§ **Action item**
Type out each record word for word. Pictures stay out.

--- START ---

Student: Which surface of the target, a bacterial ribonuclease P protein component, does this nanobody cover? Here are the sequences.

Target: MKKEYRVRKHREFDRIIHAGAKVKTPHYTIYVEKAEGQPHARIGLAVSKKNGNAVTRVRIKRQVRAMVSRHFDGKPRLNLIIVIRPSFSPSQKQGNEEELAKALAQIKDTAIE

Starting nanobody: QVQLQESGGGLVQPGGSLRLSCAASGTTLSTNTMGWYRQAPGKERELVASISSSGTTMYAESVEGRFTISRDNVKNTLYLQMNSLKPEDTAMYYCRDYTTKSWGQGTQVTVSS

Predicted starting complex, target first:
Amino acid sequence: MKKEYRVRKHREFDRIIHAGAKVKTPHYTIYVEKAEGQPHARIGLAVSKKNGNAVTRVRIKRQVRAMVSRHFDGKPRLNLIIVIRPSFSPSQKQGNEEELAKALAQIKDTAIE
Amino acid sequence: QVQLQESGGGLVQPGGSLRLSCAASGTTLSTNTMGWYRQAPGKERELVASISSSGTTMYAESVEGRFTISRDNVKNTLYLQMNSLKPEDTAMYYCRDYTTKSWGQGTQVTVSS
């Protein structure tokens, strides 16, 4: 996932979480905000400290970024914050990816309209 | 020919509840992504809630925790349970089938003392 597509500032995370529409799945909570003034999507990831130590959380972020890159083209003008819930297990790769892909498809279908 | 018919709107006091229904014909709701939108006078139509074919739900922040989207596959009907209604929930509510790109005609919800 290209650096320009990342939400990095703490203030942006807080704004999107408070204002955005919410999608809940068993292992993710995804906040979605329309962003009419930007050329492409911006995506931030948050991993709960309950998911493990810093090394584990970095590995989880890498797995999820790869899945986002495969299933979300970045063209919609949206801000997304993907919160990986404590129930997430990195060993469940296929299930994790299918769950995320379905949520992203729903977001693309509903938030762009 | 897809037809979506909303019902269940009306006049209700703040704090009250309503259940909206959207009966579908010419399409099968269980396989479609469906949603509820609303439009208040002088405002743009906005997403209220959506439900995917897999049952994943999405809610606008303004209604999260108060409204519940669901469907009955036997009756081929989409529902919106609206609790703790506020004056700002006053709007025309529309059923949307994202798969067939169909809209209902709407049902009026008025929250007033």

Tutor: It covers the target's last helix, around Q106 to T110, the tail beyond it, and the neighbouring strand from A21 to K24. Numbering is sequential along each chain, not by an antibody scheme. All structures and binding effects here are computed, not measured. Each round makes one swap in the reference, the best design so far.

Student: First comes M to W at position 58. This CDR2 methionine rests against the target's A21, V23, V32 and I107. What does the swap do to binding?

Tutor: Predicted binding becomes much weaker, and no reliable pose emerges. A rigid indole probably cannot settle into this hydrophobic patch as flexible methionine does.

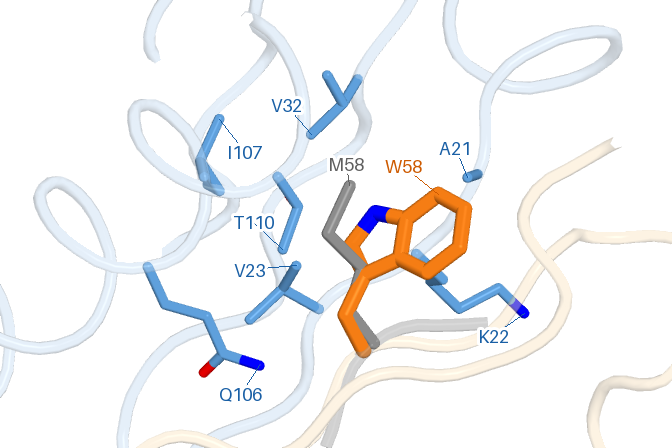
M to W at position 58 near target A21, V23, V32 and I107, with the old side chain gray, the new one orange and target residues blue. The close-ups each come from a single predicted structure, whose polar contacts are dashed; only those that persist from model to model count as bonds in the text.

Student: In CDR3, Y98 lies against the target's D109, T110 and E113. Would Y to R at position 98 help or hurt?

--- END ---

§ **Response for this exercise**
Student: Which surface of the target, a bacterial ribonuclease P protein component, does this nanobody cover? Here are the sequences.

Target: MKKEYRVRKHREFDRIIHAGAKVKTPHYTIYVEKAEGQPHARIGLAVSKKNGNAVTRVRIKRQVRAMVSRHFDGKPRLNLIIVIRPSFSPSQKQGNEEELAKALAQIKDTAIE

Starting nanobody: QVQLQESGGGLVQPGGSLRLSCAASGTTLSTNTMGWYRQAPGKERELVASISSSGTTMYAESVEGRFTISRDNVKNTLYLQMNSLKPEDTAMYYCRDYTTKSWGQGTQVTVSS

Predicted starting complex, target first:
Amino acid sequence: MKKEYRVRKHREFDRIIHAGAKVKTPHYTIYVEKAEGQPHARIGLAVSKKNGNAVTRVRIKRQVRAMVSRHFDGKPRLNLIIVIRPSFSPSQKQGNEEELAKALAQIKDTAIE
Amino acid sequence: QVQLQESGGGLVQPGGSLRLSCAASGTTLSTNTMGWYRQAPGKERELVASISSSGTTMYAESVEGRFTISRDNVKNTLYLQMNSLKPEDTAMYYCRDYTTKSWGQGTQVTVSS
């Protein structure tokens, strides 16, 4: 996932979480905000400290970024914050990816309209 | 020919509840992504809630925790349970089938003392 597509500032995370529409799945909570003034999507990831130590959380972020890159083209003008819930297990790769892909498809279908 | 018919709107006091229904014909709701939108006078139509074919739900922040989207596959009907209604929930509510790109005609919800 290209650096320009990342939400990095703490203030942006807080704004999107408070204002955005919410999608809940068993292992993710995804906040979605329309962003009419930007050329492409911006995506931030948050991993709960309950998911493990810093090394584990970095590995989880890498797995999820790869899945986002495969299933979300970045063209919609949206801000997304993907919160990986404590129930997430990195060993469940296929299930994790299918769950995320379905949520992203729903977001693309509903938030762009 | 897809037809979506909303019902269940009306006049209700703040704090009250309503259940909206959207009966579908010419399409099968269980396989479609469906949603509820609303439009208040002088405002743009906005997403209220959506439900995917897999049952994943999405809610606008303004209604999260108060409204519940669901469907009955036997009756081929989409529902919106609206609790703790506020004056700002006053709007025309529309059923949307994202798969067939169909809209209902709407049902009026008025929250007033």

Tutor: It covers the target's last helix, around Q106 to T110, the tail beyond it, and the neighbouring strand from A21 to K24. Numbering is sequential along each chain, not by an antibody scheme. All structures and binding effects here are computed, not measured. Each round makes one swap in the reference, the best design so far.

Student: First comes M to W at position 58. This CDR2 methionine rests against the target's A21, V23, V32 and I107. What does the swap do to binding?

Tutor: Predicted binding becomes much weaker, and no reliable pose emerges. A rigid indole probably cannot settle into this hydrophobic patch as flexible methionine does.

M to W at position 58 near target A21, V23, V32 and I107, with the old side chain gray, the new one orange and target residues blue. The close-ups each come from a single predicted structure, whose polar contacts are dashed; only those that persist from model to model count as bonds in the text.

Student: In CDR3, Y98 lies against the target's D109, T110 and E113. Would Y to R at position 98 help or hurt?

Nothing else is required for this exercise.